▶ [The task]: Output, exactly as written, the lines below starting at the line containing "Q: The first" and ending at the line containing "Light-chain Arg92 to". Drop the pictures and keep both end lines.

▶ [Data for this task]:

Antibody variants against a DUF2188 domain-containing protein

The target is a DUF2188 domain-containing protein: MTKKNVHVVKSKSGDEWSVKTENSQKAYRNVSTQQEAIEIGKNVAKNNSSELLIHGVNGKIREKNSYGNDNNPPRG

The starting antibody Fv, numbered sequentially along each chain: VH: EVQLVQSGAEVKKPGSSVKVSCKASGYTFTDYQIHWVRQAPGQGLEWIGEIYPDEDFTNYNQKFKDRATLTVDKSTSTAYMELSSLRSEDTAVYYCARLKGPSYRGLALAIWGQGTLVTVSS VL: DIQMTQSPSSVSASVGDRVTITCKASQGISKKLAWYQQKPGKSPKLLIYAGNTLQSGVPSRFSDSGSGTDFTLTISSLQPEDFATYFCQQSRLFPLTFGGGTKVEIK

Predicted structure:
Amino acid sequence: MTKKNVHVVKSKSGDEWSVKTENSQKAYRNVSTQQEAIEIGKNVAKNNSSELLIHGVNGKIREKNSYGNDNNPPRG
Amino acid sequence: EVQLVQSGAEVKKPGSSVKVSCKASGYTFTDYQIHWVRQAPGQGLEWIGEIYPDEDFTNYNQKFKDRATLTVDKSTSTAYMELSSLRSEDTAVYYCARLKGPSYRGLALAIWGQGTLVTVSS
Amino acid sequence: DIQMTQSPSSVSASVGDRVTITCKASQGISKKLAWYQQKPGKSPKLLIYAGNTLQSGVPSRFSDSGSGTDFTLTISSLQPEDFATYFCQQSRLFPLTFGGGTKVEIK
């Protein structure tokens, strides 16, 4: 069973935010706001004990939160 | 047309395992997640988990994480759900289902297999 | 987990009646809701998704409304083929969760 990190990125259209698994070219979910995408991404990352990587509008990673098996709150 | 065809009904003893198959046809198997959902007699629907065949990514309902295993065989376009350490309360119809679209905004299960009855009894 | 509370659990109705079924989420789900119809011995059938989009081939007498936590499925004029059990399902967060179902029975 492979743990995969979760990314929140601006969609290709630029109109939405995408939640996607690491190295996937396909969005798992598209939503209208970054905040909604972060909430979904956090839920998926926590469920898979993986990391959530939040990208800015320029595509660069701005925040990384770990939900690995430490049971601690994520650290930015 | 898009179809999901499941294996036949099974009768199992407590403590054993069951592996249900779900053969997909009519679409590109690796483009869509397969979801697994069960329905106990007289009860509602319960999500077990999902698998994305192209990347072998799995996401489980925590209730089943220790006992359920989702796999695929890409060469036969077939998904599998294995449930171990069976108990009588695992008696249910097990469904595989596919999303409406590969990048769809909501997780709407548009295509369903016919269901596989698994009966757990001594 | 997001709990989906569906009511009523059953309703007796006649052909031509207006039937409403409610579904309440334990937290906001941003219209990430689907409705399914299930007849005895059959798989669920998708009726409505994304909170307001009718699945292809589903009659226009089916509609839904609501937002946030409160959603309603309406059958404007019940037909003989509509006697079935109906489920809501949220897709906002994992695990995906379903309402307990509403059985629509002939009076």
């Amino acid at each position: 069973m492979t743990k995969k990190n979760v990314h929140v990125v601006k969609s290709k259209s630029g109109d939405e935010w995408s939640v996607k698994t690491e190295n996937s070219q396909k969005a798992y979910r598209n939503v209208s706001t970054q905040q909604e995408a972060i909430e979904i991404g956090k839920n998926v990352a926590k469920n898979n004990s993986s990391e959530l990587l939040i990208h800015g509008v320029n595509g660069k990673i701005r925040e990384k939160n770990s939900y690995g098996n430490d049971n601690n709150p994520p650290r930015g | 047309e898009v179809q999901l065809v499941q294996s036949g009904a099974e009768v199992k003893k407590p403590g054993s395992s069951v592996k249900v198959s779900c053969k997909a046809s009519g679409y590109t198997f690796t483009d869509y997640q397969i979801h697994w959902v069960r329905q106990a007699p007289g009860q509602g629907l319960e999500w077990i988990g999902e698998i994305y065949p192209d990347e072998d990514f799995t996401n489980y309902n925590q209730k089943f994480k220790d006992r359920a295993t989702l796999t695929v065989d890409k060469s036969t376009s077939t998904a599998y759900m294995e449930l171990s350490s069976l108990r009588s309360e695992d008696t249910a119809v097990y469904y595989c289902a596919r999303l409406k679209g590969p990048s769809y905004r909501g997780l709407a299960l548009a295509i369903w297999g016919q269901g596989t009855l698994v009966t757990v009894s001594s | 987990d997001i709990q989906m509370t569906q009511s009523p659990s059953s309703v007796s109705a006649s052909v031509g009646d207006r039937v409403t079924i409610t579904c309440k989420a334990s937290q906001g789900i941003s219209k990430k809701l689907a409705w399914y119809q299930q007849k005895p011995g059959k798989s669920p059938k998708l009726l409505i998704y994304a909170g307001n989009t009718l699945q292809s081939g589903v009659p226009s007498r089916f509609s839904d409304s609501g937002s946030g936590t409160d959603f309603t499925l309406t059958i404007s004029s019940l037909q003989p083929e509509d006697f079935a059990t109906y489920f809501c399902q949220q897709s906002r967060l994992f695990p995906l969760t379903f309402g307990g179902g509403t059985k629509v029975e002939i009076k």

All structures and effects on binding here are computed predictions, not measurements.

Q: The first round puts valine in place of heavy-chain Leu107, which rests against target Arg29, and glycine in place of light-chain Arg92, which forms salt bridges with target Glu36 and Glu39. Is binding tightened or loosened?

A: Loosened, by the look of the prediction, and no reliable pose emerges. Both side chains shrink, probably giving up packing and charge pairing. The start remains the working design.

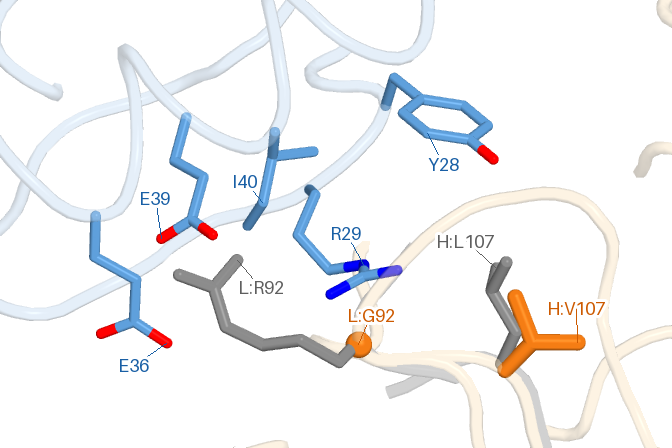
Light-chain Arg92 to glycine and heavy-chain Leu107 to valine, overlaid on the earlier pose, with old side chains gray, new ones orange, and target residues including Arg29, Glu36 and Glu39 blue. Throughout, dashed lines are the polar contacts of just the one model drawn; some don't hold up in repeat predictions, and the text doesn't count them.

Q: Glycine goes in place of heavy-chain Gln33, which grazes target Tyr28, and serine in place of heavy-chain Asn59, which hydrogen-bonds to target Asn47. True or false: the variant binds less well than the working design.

▶ [Answer for this exercise]:
Q: The first round puts valine in place of heavy-chain Leu107, which rests against target Arg29, and glycine in place of light-chain Arg92, which forms salt bridges with target Glu36 and Glu39. Is binding tightened or loosened?

A: Loosened, by the look of the prediction, and no reliable pose emerges. Both side chains shrink, probably giving up packing and charge pairing. The start remains the working design.

Light-chain Arg92 to glycine and heavy-chain Leu107 to valine, overlaid on the earlier pose, with old side chains gray, new ones orange, and target residues including Arg29, Glu36 and Glu39 blue. Throughout, dashed lines are the polar contacts of just the one model drawn; some don't hold up in repeat predictions, and the text doesn't count them.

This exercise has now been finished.